Far from demanding that we curb coal mining, Aleklett points out that:
“Scenario RCP2.6 requires that we mine as much coal as possible, but also that we capture the carbon dioxide produced by burning it and then pump it underground. This means that the installation for CCS built by Vattenfall in Germany was completely in line with the agreement that Sweden signed in Paris. If President Trump supports coal mining and CCS then that is also in line with the Paris Agreement.”
A major criticism of the Paris Agreement is that it more or less allows developed countries to continue with business as usual until 2030. After this, it is simply assumed that we will have worked out how to do Carbon Capture and Storage at a low enough cost that it can be deployed across the world. In this way, the International Panel on Climate Change assumes that global economic growth can continue even as new yet-to-be-invented technologies suck carbon dioxide out of the air and bury it deep beneath the ground – where, like nuclear waste, it must stay for hundreds of thousands of years:
Even if – and it is a big “IF” – these technologies can be invented in time, Aleklett argues that we have an even bigger problem:
“The climate agreement in Paris assumed increased consumption of fossil fuels during this entire century and five times as much nuclear energy as currently to allow economic growth to continue. This is unrealistic when access to coal, oil and natural gas will be insufficient.”
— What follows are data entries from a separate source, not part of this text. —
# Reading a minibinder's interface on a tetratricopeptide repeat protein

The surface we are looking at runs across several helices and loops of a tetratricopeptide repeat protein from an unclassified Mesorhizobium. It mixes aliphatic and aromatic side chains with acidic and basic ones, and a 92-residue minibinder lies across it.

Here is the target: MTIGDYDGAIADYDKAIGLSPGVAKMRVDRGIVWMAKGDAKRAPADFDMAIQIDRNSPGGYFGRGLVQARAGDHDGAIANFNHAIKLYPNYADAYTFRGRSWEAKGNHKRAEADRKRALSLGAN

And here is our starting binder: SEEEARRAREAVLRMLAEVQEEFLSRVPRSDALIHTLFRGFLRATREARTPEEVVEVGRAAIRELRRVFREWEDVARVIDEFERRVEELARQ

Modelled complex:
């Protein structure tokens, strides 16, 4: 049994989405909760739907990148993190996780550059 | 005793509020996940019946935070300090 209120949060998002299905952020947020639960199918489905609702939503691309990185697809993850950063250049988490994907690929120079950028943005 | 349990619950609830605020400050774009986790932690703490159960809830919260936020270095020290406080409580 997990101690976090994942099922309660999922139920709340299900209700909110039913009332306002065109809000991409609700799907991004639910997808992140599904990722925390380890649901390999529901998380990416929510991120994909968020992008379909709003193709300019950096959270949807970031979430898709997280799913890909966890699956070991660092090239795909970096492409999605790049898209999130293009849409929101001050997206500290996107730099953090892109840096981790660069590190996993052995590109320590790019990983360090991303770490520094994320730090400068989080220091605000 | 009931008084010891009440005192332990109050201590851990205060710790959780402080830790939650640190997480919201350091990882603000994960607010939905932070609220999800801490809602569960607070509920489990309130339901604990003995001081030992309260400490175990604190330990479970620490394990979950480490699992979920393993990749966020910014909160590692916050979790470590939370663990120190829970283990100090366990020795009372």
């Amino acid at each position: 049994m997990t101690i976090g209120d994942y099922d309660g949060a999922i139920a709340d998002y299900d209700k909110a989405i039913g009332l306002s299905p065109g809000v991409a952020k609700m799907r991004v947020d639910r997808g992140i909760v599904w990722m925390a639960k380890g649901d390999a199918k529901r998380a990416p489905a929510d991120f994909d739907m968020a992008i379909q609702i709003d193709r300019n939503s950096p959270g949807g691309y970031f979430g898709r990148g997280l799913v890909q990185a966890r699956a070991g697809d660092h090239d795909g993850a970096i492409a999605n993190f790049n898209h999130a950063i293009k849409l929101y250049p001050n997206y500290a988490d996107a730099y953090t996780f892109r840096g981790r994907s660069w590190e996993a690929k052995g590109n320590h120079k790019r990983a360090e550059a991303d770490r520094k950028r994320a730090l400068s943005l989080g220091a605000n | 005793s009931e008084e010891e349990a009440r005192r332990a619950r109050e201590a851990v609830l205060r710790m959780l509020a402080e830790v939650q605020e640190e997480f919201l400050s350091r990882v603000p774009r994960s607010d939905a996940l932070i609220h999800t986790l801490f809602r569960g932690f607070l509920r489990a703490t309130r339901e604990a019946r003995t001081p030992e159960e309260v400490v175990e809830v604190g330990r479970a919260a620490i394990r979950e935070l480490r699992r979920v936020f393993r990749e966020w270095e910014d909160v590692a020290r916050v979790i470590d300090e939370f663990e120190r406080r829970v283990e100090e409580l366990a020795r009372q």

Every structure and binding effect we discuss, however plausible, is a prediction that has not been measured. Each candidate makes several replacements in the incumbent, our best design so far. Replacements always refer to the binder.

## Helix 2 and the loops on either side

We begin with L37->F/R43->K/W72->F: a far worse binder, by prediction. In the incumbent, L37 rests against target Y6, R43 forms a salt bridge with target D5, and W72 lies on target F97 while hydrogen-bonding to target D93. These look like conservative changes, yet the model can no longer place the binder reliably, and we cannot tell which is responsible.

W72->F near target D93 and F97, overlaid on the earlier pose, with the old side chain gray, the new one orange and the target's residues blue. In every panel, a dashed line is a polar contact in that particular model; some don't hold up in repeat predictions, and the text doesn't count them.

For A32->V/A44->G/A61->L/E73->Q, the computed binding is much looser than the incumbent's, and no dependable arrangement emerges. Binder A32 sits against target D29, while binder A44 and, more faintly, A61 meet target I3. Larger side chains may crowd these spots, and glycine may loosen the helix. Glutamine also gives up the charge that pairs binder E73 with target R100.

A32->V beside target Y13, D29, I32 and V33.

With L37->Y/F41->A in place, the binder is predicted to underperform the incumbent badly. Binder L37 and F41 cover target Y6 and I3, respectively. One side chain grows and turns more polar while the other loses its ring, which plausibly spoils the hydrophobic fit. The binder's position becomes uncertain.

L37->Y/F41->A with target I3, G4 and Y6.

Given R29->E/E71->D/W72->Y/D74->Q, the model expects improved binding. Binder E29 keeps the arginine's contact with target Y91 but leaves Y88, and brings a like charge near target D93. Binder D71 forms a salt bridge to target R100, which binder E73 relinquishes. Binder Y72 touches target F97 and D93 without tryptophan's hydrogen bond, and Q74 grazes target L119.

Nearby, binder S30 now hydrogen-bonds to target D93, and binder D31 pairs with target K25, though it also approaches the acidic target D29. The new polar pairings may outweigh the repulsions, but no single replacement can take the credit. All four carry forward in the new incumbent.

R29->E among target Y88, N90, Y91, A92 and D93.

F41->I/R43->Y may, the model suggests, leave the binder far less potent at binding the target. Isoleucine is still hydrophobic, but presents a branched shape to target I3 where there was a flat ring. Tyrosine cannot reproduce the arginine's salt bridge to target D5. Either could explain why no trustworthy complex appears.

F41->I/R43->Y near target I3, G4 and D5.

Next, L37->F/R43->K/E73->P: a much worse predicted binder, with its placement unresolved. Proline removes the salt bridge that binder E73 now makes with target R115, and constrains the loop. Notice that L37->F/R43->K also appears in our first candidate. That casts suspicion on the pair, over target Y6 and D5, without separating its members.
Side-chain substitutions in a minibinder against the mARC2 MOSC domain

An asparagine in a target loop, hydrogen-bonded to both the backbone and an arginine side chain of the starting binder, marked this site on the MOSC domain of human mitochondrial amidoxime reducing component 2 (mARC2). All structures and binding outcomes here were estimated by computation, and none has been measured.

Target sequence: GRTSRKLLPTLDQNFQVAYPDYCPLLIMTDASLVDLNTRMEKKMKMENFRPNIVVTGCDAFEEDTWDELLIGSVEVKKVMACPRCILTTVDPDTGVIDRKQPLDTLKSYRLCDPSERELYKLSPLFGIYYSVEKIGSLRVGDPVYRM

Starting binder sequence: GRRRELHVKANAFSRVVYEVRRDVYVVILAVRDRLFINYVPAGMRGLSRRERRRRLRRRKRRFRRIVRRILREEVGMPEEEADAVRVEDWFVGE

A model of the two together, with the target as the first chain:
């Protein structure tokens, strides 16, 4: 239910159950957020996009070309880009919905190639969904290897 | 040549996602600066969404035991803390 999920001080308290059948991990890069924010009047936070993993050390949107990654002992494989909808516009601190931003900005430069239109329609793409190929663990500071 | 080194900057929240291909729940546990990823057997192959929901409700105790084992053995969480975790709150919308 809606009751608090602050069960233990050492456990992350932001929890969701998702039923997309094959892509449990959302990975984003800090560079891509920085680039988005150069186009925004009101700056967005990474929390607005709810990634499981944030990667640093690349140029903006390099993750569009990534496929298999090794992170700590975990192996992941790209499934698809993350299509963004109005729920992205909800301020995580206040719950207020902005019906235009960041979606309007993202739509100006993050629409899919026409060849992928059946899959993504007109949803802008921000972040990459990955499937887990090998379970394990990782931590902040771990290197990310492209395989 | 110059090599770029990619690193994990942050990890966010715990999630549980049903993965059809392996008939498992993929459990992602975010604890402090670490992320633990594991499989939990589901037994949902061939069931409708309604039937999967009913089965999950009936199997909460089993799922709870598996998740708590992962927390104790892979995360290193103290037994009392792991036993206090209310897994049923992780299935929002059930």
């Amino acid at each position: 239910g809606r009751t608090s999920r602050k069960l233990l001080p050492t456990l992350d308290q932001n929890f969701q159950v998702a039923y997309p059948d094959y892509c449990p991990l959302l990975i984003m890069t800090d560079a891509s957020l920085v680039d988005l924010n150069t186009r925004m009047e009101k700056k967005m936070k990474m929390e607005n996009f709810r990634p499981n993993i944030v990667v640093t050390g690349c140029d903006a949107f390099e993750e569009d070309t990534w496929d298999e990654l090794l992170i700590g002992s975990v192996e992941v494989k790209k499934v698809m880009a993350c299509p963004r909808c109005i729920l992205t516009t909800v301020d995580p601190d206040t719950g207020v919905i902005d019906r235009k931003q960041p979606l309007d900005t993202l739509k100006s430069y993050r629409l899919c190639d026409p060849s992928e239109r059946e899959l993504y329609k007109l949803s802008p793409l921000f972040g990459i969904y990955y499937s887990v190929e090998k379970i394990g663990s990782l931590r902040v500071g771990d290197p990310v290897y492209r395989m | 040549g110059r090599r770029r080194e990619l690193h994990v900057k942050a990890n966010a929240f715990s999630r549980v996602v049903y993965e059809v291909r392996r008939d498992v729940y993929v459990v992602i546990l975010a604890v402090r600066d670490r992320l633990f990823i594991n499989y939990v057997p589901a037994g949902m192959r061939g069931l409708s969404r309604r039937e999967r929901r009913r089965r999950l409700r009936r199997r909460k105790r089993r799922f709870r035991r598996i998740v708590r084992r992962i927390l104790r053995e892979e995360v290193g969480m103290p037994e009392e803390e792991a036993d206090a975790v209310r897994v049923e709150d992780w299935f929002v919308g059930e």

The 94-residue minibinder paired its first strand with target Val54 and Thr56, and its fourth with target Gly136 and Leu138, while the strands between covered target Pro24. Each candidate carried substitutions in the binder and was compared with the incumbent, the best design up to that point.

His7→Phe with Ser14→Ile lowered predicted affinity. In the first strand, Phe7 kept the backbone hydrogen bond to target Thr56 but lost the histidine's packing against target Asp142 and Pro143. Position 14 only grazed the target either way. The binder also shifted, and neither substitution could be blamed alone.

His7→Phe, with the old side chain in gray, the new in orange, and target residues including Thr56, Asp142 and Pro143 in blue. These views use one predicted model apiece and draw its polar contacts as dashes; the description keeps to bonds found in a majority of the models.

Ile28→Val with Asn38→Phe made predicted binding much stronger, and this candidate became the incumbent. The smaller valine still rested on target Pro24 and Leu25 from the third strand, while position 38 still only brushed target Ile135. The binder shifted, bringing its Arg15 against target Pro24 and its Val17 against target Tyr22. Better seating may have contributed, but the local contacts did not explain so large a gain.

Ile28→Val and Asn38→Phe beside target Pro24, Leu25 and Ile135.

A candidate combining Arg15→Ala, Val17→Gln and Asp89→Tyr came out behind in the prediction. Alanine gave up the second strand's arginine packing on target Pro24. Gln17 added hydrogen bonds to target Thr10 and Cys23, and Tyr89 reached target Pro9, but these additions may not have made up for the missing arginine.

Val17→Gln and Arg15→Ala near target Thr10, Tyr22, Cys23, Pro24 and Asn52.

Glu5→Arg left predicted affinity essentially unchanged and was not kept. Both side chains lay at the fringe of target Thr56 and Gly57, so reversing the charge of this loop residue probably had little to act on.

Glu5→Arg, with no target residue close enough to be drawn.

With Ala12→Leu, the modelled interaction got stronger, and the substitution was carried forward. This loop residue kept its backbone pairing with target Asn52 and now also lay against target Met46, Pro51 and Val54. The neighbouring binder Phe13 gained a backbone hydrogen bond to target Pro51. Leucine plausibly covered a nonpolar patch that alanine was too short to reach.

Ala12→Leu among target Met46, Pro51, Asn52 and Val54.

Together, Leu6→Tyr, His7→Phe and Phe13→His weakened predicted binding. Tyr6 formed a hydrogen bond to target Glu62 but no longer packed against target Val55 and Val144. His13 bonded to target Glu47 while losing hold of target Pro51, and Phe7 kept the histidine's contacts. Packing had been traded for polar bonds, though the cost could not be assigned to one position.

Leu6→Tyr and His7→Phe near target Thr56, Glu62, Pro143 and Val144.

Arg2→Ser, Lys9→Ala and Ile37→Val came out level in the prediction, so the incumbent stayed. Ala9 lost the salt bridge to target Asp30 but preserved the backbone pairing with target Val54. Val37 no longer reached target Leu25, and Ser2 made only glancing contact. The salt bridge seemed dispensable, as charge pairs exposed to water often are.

While energy experts disagree about when global production of fossil fuels and uranium will peak, all agree that these resources are finite, and most anticipate peak production to occur in the first half of this century. As Aleklett says:
“Good news for the climate, but if we are to have economic growth in future then we will need a 100% focus on renewable energy sources. The negative emissions that are written into the Paris Agreement cannot be part of our energy future. Greater investment in renewable energy is required.”
Of course, if we leave making a serious start on that renewable energy infrastructure much later than the year 1990, then we will most likely discover that we are too late to save economic growth or to prevent a climate-induced collapse of civilisation.